Yes; she was. Read a newspaper, you'll learn something.
it was Laura Ling who was captured, Lisa Ling's sister
He's right, it was Laura not Lisa...perhaps we should verify things before villifying others...
@To DocOdi – No, we don't have the time to verify the information the media provides us as it is always true and factual. This way we can make our irrational decisions based on a news article and try and convict others in the court of public opinion. Fact?! what do we need facts for?
Iranian president Mahmoud Ahmadinejad said last week that the two men had been granted a “unilateral pardon.” http://bit.ly/ota3XU
"Evin Prison............. The facility is notorious for reported torture and extreme psychological mistreatment of inmates"
Hmmmmmmmmm...........and what do you think about Guantanamo and Abu Ghraib? Pleasure palaces?
I would venture a guess that overall, prisoners held in in US custody are treated better than those held in prisons of the countries noted in this article. Even with the exception of a few isolated incidents.
Any American near one of these countries boarders that gets caught should be left in that countries prisons. What idiot thinks it is a good idea to go for a hike along the Iranian boarder, or the North Korean boarder? Waste of time and energy spent on these moron's.
The most sure-fire way to tour the bungholes of the world is by enlisting.
Don't these sound like fun ideas:
-Let's go hiking within a few yards of an invisible line in a God-forsaken, remote area. Oh, and if you cross the line you are in a country that is very hostile to where you are from.
-Let's sneak into a country that wants to imprison/kill all foreigners.
When you set out to take a massive risk with your life, you should not be too surprised when you roll craps. And since it was your idea in the first place, why should everyone else spend massive resources to bail you out? The rule of gambling – if you can't accept the downside, don't gamble.
At least Iran and North Korea only imprison foreigners who commit alleged crimes within their borders.

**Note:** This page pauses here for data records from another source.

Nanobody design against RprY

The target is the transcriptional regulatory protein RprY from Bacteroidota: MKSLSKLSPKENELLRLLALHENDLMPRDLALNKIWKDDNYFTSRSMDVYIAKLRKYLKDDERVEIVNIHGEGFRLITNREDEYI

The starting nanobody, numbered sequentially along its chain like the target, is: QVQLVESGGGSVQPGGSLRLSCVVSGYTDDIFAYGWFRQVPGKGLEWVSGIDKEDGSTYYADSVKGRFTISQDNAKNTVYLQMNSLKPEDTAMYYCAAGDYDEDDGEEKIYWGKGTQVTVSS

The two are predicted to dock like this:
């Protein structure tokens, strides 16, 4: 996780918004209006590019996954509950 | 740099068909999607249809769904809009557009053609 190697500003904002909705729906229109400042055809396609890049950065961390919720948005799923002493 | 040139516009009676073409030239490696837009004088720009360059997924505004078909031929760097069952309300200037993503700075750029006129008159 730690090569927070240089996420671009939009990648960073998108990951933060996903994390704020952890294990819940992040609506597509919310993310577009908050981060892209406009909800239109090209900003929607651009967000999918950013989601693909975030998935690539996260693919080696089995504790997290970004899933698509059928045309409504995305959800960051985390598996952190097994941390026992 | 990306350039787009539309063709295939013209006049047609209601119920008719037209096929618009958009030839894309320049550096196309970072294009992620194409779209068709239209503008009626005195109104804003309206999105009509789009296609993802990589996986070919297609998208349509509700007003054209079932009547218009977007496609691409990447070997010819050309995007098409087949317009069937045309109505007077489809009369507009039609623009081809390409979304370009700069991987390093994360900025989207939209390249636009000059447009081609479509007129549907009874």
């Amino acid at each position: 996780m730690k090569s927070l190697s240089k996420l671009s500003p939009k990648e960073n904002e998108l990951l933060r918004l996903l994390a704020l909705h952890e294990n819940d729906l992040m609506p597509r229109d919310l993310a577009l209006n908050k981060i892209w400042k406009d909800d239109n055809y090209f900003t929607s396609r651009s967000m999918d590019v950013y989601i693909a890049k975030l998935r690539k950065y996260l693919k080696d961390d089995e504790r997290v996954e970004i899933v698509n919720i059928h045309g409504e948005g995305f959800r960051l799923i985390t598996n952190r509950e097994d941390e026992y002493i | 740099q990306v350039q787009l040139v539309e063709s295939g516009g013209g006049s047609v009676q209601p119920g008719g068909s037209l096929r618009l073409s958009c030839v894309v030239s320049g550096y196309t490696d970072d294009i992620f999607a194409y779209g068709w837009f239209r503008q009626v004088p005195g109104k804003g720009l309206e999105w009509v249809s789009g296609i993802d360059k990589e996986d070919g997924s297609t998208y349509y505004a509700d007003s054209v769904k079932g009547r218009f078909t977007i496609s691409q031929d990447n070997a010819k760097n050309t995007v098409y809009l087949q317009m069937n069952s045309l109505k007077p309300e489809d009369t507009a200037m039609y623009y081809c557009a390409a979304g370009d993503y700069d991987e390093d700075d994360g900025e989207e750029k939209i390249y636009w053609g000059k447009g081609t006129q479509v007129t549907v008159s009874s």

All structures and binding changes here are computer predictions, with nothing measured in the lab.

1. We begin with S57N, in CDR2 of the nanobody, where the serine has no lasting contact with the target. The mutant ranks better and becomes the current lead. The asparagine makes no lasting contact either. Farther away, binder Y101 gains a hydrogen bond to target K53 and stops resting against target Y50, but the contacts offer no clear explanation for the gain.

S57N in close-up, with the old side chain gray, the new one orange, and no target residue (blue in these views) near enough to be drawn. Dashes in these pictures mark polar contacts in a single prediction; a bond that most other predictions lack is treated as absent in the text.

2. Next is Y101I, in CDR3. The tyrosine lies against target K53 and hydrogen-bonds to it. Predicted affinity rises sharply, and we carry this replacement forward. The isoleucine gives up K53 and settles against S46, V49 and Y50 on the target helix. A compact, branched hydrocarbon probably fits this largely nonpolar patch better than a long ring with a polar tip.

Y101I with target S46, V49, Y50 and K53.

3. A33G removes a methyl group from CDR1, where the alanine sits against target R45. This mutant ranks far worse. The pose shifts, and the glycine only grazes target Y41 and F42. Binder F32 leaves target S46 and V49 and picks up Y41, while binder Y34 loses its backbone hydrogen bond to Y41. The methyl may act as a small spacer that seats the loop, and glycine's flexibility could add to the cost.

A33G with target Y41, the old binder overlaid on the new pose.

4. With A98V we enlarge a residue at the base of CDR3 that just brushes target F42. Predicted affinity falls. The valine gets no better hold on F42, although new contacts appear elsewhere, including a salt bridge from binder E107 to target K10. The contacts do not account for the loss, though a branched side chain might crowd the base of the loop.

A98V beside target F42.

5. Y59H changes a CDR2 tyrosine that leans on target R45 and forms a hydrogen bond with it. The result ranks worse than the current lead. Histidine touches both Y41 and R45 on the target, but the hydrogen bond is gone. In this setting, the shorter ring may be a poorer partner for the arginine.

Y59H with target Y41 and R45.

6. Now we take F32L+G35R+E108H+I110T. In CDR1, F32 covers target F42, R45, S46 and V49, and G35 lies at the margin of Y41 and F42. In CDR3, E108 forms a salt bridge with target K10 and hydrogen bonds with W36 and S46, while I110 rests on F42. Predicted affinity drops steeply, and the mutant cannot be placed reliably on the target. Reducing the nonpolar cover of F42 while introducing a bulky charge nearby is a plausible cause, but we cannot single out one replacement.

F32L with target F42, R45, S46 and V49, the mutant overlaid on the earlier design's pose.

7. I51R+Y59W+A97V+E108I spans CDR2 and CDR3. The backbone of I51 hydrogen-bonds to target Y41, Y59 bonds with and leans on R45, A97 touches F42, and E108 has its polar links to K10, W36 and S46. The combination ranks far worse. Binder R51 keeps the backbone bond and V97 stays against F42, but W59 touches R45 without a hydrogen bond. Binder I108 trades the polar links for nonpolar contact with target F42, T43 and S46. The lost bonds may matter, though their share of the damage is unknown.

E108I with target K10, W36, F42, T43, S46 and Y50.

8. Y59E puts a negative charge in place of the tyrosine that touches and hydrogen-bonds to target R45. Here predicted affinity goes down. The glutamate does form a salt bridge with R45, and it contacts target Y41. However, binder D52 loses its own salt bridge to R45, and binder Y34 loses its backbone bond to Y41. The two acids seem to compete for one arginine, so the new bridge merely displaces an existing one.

For the last ten years, U.S. Military and the CIA have been abducting so-called terrorists from their home countries and imprisoning them in Guantanamo bay as well as secret detention centers all over the world without the courtesy of even a sham trial.
What about a look at Pakistanis, Iranians, Afghans, Iraqis and Libyans, Cubans, Koreans, Jailed in America. Shift of words from here to there!
Let's think: what would the US do if a Cuban goes to New York and deliver a secure satellite communication system to, say... the Communist Party USA (cpusa.org). What would the FBI, CIA and NSA do? Would they let it go? Would let the cuban go home? I don't think so... just remember those 5 cubans who where imprisoned in Miami because they advised the US Government that some Cuban exilees were preparing terror attacks...
People Know this is war time and if you are so Stupid to go into these places and think that you will be ok, then you get what you deserve.Wake up to the fact that they Do Not Care what you tell them that you are not a spy, do you think they care what you say and where you are even if you are right..No wonder there are so many problems, people who don't think and have no clue what thinking even is.
These guys were Jews men infiltrating Iran. This was a "Spies Like Us" Mossad operation.
The US funded terror groups like the MEK and the PPK to conduct terror attacks and sabotage in Iran. Israel has assassinated Iranians by dozens, and also funded the MEK and PPK to attack Iran while also working to sabotage Iran's nuclear program. They are lucky to be alive. These guys were Jews who like the Israeli Jews in the US knew 9/11 was going to happen and then cheered when it did happen as they watched.
So, these guys were lucky they were not Iranians caught in the US otherwise they would be tortured and given 75 years buy the US inJustisce System ay Gitmo.
So don't sit there with your Zionist media friends and try to use this as a reason the US should go to war with Iran. These spys ought to be dead. My advice is to tell Jews to stay out of Iran while Israel is funding a terror campaign inside the country.
This is coming from a retired Army officer. Israel is an enemy and it trying to drum up war between Iran and the U.S. Be forewarned.